The ionisation structure and chemical history in isolated HII regions of dwarf galaxies with integral field unit

II. The Leo A galaxy^★

¹ Universidad Andres Bello, Facultad de Ciencias Exactas, Departamento de Física y Astronomía – Instituto de Astrofísica, Fernández Concha 700, Las Condes, Santiago, Chile
² European Southern Observatory, Alonso de Cordova 3107, Vitacura, Casilla, 19001 Santiago de Chile 19, Chile
³ Universidad Andres Bello, Facultad de Ciencias Exactas, Departamento de Física y Astronomía – Instituto de Astrofísica, Autopista Concepción-Talcahuano, 7100 Talcahuano, Chile
⁴ INAF – Osservatorio Astronomico di Trieste, Via G. B. Tiepolo 11, 34143 Trieste, Italy
⁵ INAF – Osservatorio Astronomico di Padova, Vicolo dell’Osservatorio 5, I-35122 Padova, Italy

^★★ Corresponding author: This email address is being protected from spambots.
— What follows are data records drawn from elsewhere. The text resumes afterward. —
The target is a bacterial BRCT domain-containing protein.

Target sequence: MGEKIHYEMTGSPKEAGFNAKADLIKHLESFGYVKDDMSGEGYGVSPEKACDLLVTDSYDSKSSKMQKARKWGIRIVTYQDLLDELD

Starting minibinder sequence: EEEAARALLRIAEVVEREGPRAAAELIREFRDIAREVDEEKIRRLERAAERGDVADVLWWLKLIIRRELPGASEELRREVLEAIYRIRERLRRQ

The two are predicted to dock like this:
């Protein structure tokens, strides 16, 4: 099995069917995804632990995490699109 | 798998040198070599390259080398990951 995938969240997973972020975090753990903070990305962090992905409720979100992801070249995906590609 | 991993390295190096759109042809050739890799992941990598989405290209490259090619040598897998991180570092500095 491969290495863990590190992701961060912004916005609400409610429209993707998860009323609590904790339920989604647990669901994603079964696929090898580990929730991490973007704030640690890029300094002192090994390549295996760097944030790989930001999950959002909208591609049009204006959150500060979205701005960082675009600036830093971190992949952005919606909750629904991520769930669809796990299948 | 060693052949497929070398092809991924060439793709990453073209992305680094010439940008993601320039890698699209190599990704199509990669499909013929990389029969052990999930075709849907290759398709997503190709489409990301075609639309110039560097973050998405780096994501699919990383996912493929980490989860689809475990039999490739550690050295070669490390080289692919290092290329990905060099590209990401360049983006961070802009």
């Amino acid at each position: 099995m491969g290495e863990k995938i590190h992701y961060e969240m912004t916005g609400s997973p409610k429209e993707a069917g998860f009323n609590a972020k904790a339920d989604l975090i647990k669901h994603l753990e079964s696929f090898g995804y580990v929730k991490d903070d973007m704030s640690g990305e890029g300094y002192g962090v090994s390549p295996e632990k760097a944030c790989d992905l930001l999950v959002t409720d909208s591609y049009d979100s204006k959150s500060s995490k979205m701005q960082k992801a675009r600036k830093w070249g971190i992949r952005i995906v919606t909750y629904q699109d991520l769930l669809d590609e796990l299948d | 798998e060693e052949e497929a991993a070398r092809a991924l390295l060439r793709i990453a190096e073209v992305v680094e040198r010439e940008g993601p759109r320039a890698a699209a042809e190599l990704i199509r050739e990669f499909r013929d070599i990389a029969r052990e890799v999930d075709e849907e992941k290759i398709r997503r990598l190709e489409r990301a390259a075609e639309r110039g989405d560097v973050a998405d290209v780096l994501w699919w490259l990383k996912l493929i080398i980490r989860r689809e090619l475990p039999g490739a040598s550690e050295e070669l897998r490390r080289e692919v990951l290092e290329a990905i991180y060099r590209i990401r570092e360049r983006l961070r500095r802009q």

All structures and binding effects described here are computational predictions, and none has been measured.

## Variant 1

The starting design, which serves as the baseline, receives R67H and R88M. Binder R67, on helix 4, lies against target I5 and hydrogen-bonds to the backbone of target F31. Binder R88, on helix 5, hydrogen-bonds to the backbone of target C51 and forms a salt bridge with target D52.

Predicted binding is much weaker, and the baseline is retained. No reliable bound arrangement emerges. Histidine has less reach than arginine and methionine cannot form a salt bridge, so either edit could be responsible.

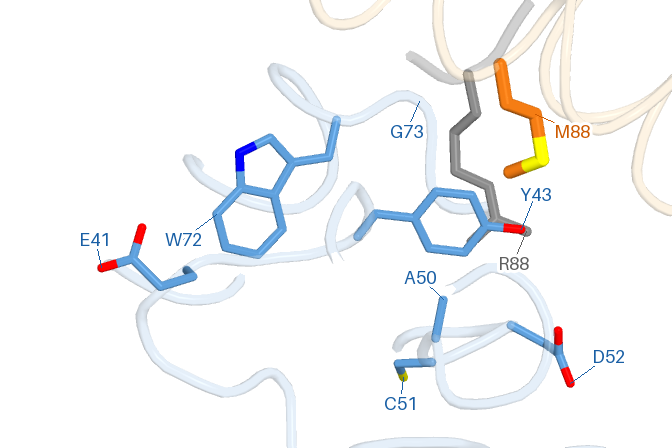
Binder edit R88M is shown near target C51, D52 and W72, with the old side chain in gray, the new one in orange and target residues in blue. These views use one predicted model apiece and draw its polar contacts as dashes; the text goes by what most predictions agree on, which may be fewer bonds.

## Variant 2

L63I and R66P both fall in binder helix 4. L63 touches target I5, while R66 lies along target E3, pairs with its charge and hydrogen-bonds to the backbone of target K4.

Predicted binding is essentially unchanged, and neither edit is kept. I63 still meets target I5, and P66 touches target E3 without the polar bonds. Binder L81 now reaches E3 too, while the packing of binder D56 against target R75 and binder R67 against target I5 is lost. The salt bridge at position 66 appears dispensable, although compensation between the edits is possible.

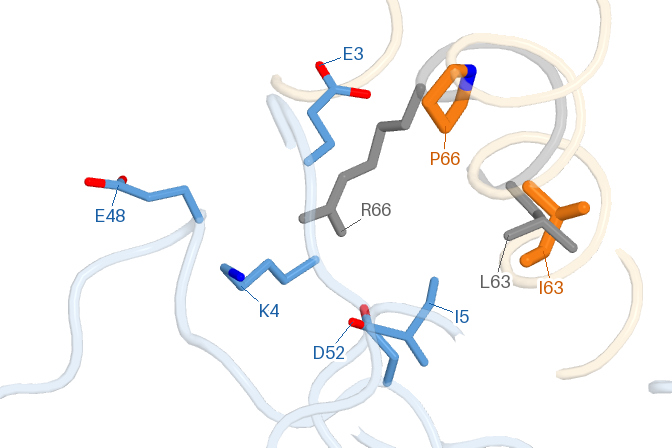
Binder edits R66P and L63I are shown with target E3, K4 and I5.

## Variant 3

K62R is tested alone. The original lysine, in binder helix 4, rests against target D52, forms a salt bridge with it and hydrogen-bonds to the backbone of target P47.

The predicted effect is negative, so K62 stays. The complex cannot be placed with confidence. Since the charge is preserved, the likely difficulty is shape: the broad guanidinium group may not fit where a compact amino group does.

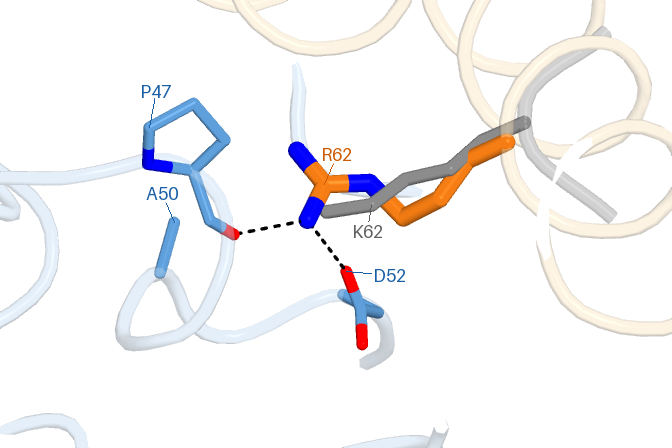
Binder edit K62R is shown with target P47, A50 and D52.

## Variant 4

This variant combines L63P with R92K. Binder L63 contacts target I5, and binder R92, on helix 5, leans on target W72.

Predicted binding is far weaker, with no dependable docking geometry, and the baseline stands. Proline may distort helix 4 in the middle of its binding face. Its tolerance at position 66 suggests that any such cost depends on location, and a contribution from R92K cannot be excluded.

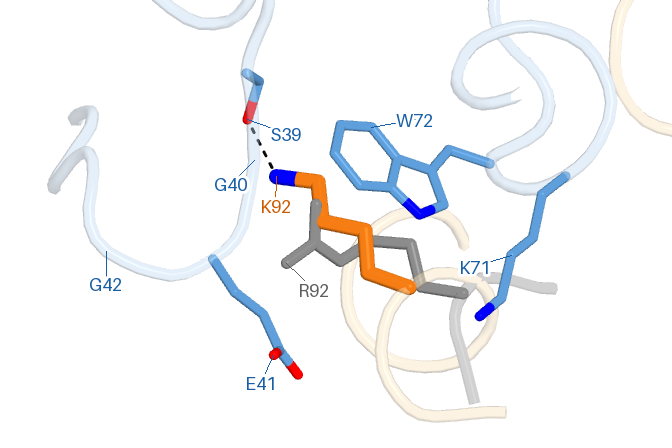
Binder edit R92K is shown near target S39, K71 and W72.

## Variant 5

You need JavaScript enabled to view it.

Received: 4 April 2025
Accepted: 15 December 2025

Abstract

Context. Examining the ionised gas in metal-poor environments is key to understanding the physical mechanisms regulating galaxy evolution. However, most of the previous studies of extragalactic H II regions rely on unresolved observations of gaseous structures.

Aims. We aim to study the south-western, spatially resolved H II region of Leo A, one of the most studied gas-rich isolated galaxies in the Local Group. Using archival VIMOS-IFU/VLT data, we investigate its gaseous structure through optical emission lines to gain insights into the present-day drivers of gas physics in this dIrr, and we place constraints on the chemical evolution scenario responsible for its low chemical enrichment.

Methods. We mapped the Hβ and [O III]λ5007 flux distributions of the H II region, fully covered within the 27″ × 27″ VIMOS field of view. Oxygen abundances were derived with the T_e-sensitive method, using the auroral [O III]λ4363 emission-line detection, obtained by integrating spectral fibres of the data cube.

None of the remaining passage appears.